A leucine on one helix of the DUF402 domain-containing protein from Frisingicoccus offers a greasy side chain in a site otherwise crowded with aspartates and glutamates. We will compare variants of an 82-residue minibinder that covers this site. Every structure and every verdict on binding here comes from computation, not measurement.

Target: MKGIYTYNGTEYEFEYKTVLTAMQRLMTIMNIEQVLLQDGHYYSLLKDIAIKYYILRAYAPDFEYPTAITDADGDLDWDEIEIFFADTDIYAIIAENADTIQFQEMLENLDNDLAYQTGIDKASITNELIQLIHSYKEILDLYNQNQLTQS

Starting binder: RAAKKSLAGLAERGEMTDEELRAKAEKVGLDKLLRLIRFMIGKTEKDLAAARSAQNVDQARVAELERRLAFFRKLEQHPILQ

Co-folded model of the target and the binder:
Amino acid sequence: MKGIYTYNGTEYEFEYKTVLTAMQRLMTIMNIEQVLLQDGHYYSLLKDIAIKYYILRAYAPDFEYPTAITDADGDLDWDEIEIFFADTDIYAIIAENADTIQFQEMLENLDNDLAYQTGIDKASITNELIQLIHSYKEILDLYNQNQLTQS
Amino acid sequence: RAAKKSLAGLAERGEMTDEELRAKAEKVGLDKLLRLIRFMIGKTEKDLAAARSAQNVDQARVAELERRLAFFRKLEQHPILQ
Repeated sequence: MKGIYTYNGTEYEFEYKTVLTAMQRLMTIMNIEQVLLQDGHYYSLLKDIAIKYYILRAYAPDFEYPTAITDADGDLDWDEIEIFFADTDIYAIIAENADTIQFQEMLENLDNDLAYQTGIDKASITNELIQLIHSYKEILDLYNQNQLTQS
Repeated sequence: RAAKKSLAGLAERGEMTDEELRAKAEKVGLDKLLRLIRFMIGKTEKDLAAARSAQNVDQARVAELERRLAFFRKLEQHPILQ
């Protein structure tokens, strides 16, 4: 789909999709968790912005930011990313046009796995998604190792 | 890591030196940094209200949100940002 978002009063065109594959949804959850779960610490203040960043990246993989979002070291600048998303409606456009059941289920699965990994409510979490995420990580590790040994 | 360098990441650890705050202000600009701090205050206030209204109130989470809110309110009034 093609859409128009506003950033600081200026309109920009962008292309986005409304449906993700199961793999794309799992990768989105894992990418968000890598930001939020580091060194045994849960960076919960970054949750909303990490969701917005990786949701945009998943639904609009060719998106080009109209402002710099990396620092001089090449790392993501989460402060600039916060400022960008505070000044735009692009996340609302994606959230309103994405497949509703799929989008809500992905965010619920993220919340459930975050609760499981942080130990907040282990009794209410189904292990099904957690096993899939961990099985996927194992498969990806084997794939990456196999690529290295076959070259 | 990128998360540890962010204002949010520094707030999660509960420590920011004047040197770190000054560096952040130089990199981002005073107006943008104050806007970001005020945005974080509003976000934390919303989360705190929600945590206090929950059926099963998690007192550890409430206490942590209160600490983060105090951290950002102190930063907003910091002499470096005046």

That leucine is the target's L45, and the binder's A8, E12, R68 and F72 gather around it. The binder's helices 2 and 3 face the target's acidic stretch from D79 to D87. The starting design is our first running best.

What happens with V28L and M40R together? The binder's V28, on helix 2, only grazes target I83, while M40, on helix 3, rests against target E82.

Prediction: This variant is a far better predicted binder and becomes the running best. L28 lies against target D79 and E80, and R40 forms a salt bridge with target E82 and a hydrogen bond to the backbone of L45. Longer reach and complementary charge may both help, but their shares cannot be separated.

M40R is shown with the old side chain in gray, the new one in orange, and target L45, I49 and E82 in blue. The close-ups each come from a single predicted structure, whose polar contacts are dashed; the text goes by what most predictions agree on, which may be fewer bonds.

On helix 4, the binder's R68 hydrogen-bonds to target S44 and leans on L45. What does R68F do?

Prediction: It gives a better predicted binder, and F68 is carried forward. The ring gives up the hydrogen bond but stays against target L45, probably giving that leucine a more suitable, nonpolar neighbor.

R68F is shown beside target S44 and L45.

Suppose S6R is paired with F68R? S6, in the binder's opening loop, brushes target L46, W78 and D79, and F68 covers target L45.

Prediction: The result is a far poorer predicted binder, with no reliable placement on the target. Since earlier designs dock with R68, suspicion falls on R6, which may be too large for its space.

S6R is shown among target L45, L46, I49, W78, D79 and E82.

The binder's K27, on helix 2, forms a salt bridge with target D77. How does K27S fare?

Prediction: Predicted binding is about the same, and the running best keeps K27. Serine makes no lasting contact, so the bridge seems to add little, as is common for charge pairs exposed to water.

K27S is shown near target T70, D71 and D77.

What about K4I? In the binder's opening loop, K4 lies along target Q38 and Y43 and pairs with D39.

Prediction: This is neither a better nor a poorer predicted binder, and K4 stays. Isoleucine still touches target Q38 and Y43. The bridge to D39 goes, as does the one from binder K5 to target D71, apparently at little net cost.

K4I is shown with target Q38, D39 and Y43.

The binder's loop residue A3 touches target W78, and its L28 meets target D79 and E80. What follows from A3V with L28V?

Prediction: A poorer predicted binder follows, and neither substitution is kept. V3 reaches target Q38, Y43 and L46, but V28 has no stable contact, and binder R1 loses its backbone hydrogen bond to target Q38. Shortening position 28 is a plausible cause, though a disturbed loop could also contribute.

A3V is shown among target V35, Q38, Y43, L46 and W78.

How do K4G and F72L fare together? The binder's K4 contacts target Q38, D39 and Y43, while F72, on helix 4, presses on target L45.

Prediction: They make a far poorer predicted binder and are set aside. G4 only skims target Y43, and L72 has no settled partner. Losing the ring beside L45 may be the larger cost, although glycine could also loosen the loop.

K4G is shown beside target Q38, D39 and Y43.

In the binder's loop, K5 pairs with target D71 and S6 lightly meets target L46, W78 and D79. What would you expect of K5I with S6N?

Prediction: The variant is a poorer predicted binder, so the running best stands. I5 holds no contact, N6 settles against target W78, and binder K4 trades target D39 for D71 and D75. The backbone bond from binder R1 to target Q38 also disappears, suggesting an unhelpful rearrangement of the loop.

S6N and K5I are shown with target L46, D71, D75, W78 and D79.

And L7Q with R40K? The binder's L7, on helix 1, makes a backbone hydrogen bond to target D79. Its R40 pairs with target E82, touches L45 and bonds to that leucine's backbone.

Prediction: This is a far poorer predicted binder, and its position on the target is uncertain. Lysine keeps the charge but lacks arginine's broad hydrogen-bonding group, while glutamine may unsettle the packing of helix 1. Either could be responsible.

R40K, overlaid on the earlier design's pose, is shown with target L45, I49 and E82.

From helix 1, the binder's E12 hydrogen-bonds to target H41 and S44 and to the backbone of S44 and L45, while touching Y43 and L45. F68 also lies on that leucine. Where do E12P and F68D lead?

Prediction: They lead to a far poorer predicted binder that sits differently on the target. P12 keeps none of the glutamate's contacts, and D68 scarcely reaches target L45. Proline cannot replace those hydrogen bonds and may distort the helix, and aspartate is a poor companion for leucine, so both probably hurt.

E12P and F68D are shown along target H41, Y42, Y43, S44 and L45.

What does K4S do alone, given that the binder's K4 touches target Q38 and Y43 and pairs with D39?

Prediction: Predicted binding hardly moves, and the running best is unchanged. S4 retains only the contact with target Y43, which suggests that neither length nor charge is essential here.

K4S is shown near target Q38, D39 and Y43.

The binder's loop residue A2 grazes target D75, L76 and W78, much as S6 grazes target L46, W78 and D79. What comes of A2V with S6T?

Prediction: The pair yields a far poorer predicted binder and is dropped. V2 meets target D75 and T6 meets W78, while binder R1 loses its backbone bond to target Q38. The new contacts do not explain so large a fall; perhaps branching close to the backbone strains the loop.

EXERCISE AIM: Please give the listing above once more, word for word.

ANSWER SECTION:
A leucine on one helix of the DUF402 domain-containing protein from Frisingicoccus offers a greasy side chain in a site otherwise crowded with aspartates and glutamates. We will compare variants of an 82-residue minibinder that covers this site. Every structure and every verdict on binding here comes from computation, not measurement.

Target: MKGIYTYNGTEYEFEYKTVLTAMQRLMTIMNIEQVLLQDGHYYSLLKDIAIKYYILRAYAPDFEYPTAITDADGDLDWDEIEIFFADTDIYAIIAENADTIQFQEMLENLDNDLAYQTGIDKASITNELIQLIHSYKEILDLYNQNQLTQS

Starting binder: RAAKKSLAGLAERGEMTDEELRAKAEKVGLDKLLRLIRFMIGKTEKDLAAARSAQNVDQARVAELERRLAFFRKLEQHPILQ

Co-folded model of the target and the binder:
Amino acid sequence: MKGIYTYNGTEYEFEYKTVLTAMQRLMTIMNIEQVLLQDGHYYSLLKDIAIKYYILRAYAPDFEYPTAITDADGDLDWDEIEIFFADTDIYAIIAENADTIQFQEMLENLDNDLAYQTGIDKASITNELIQLIHSYKEILDLYNQNQLTQS
Amino acid sequence: RAAKKSLAGLAERGEMTDEELRAKAEKVGLDKLLRLIRFMIGKTEKDLAAARSAQNVDQARVAELERRLAFFRKLEQHPILQ
Repeated sequence: MKGIYTYNGTEYEFEYKTVLTAMQRLMTIMNIEQVLLQDGHYYSLLKDIAIKYYILRAYAPDFEYPTAITDADGDLDWDEIEIFFADTDIYAIIAENADTIQFQEMLENLDNDLAYQTGIDKASITNELIQLIHSYKEILDLYNQNQLTQS
Repeated sequence: RAAKKSLAGLAERGEMTDEELRAKAEKVGLDKLLRLIRFMIGKTEKDLAAARSAQNVDQARVAELERRLAFFRKLEQHPILQ
């Protein structure tokens, strides 16, 4: 789909999709968790912005930011990313046009796995998604190792 | 890591030196940094209200949100940002 978002009063065109594959949804959850779960610490203040960043990246993989979002070291600048998303409606456009059941289920699965990994409510979490995420990580590790040994 | 360098990441650890705050202000600009701090205050206030209204109130989470809110309110009034 093609859409128009506003950033600081200026309109920009962008292309986005409304449906993700199961793999794309799992990768989105894992990418968000890598930001939020580091060194045994849960960076919960970054949750909303990490969701917005990786949701945009998943639904609009060719998106080009109209402002710099990396620092001089090449790392993501989460402060600039916060400022960008505070000044735009692009996340609302994606959230309103994405497949509703799929989008809500992905965010619920993220919340459930975050609760499981942080130990907040282990009794209410189904292990099904957690096993899939961990099985996927194992498969990806084997794939990456196999690529290295076959070259 | 990128998360540890962010204002949010520094707030999660509960420590920011004047040197770190000054560096952040130089990199981002005073107006943008104050806007970001005020945005974080509003976000934390919303989360705190929600945590206090929950059926099963998690007192550890409430206490942590209160600490983060105090951290950002102190930063907003910091002499470096005046």

That leucine is the target's L45, and the binder's A8, E12, R68 and F72 gather around it. The binder's helices 2 and 3 face the target's acidic stretch from D79 to D87. The starting design is our first running best.

What happens with V28L and M40R together? The binder's V28, on helix 2, only grazes target I83, while M40, on helix 3, rests against target E82.

Prediction: This variant is a far better predicted binder and becomes the running best. L28 lies against target D79 and E80, and R40 forms a salt bridge with target E82 and a hydrogen bond to the backbone of L45. Longer reach and complementary charge may both help, but their shares cannot be separated.

M40R is shown with the old side chain in gray, the new one in orange, and target L45, I49 and E82 in blue. The close-ups each come from a single predicted structure, whose polar contacts are dashed; the text goes by what most predictions agree on, which may be fewer bonds.

On helix 4, the binder's R68 hydrogen-bonds to target S44 and leans on L45. What does R68F do?

Prediction: It gives a better predicted binder, and F68 is carried forward. The ring gives up the hydrogen bond but stays against target L45, probably giving that leucine a more suitable, nonpolar neighbor.

R68F is shown beside target S44 and L45.

Suppose S6R is paired with F68R? S6, in the binder's opening loop, brushes target L46, W78 and D79, and F68 covers target L45.

Prediction: The result is a far poorer predicted binder, with no reliable placement on the target. Since earlier designs dock with R68, suspicion falls on R6, which may be too large for its space.

S6R is shown among target L45, L46, I49, W78, D79 and E82.

The binder's K27, on helix 2, forms a salt bridge with target D77. How does K27S fare?

Prediction: Predicted binding is about the same, and the running best keeps K27. Serine makes no lasting contact, so the bridge seems to add little, as is common for charge pairs exposed to water.

K27S is shown near target T70, D71 and D77.

What about K4I? In the binder's opening loop, K4 lies along target Q38 and Y43 and pairs with D39.

Prediction: This is neither a better nor a poorer predicted binder, and K4 stays. Isoleucine still touches target Q38 and Y43. The bridge to D39 goes, as does the one from binder K5 to target D71, apparently at little net cost.

K4I is shown with target Q38, D39 and Y43.

The binder's loop residue A3 touches target W78, and its L28 meets target D79 and E80. What follows from A3V with L28V?

Prediction: A poorer predicted binder follows, and neither substitution is kept. V3 reaches target Q38, Y43 and L46, but V28 has no stable contact, and binder R1 loses its backbone hydrogen bond to target Q38. Shortening position 28 is a plausible cause, though a disturbed loop could also contribute.

A3V is shown among target V35, Q38, Y43, L46 and W78.

How do K4G and F72L fare together? The binder's K4 contacts target Q38, D39 and Y43, while F72, on helix 4, presses on target L45.

Prediction: They make a far poorer predicted binder and are set aside. G4 only skims target Y43, and L72 has no settled partner. Losing the ring beside L45 may be the larger cost, although glycine could also loosen the loop.

K4G is shown beside target Q38, D39 and Y43.

In the binder's loop, K5 pairs with target D71 and S6 lightly meets target L46, W78 and D79. What would you expect of K5I with S6N?

Prediction: The variant is a poorer predicted binder, so the running best stands. I5 holds no contact, N6 settles against target W78, and binder K4 trades target D39 for D71 and D75. The backbone bond from binder R1 to target Q38 also disappears, suggesting an unhelpful rearrangement of the loop.

S6N and K5I are shown with target L46, D71, D75, W78 and D79.

And L7Q with R40K? The binder's L7, on helix 1, makes a backbone hydrogen bond to target D79. Its R40 pairs with target E82, touches L45 and bonds to that leucine's backbone.

Prediction: This is a far poorer predicted binder, and its position on the target is uncertain. Lysine keeps the charge but lacks arginine's broad hydrogen-bonding group, while glutamine may unsettle the packing of helix 1. Either could be responsible.

R40K, overlaid on the earlier design's pose, is shown with target L45, I49 and E82.

From helix 1, the binder's E12 hydrogen-bonds to target H41 and S44 and to the backbone of S44 and L45, while touching Y43 and L45. F68 also lies on that leucine. Where do E12P and F68D lead?

Prediction: They lead to a far poorer predicted binder that sits differently on the target. P12 keeps none of the glutamate's contacts, and D68 scarcely reaches target L45. Proline cannot replace those hydrogen bonds and may distort the helix, and aspartate is a poor companion for leucine, so both probably hurt.

E12P and F68D are shown along target H41, Y42, Y43, S44 and L45.

What does K4S do alone, given that the binder's K4 touches target Q38 and Y43 and pairs with D39?

Prediction: Predicted binding hardly moves, and the running best is unchanged. S4 retains only the contact with target Y43, which suggests that neither length nor charge is essential here.

K4S is shown near target Q38, D39 and Y43.

The binder's loop residue A2 grazes target D75, L76 and W78, much as S6 grazes target L46, W78 and D79. What comes of A2V with S6T?

Prediction: The pair yields a far poorer predicted binder and is dropped. V2 meets target D75 and T6 meets W78, while binder R1 loses its backbone bond to target Q38. The new contacts do not explain so large a fall; perhaps branching close to the backbone strains the loop.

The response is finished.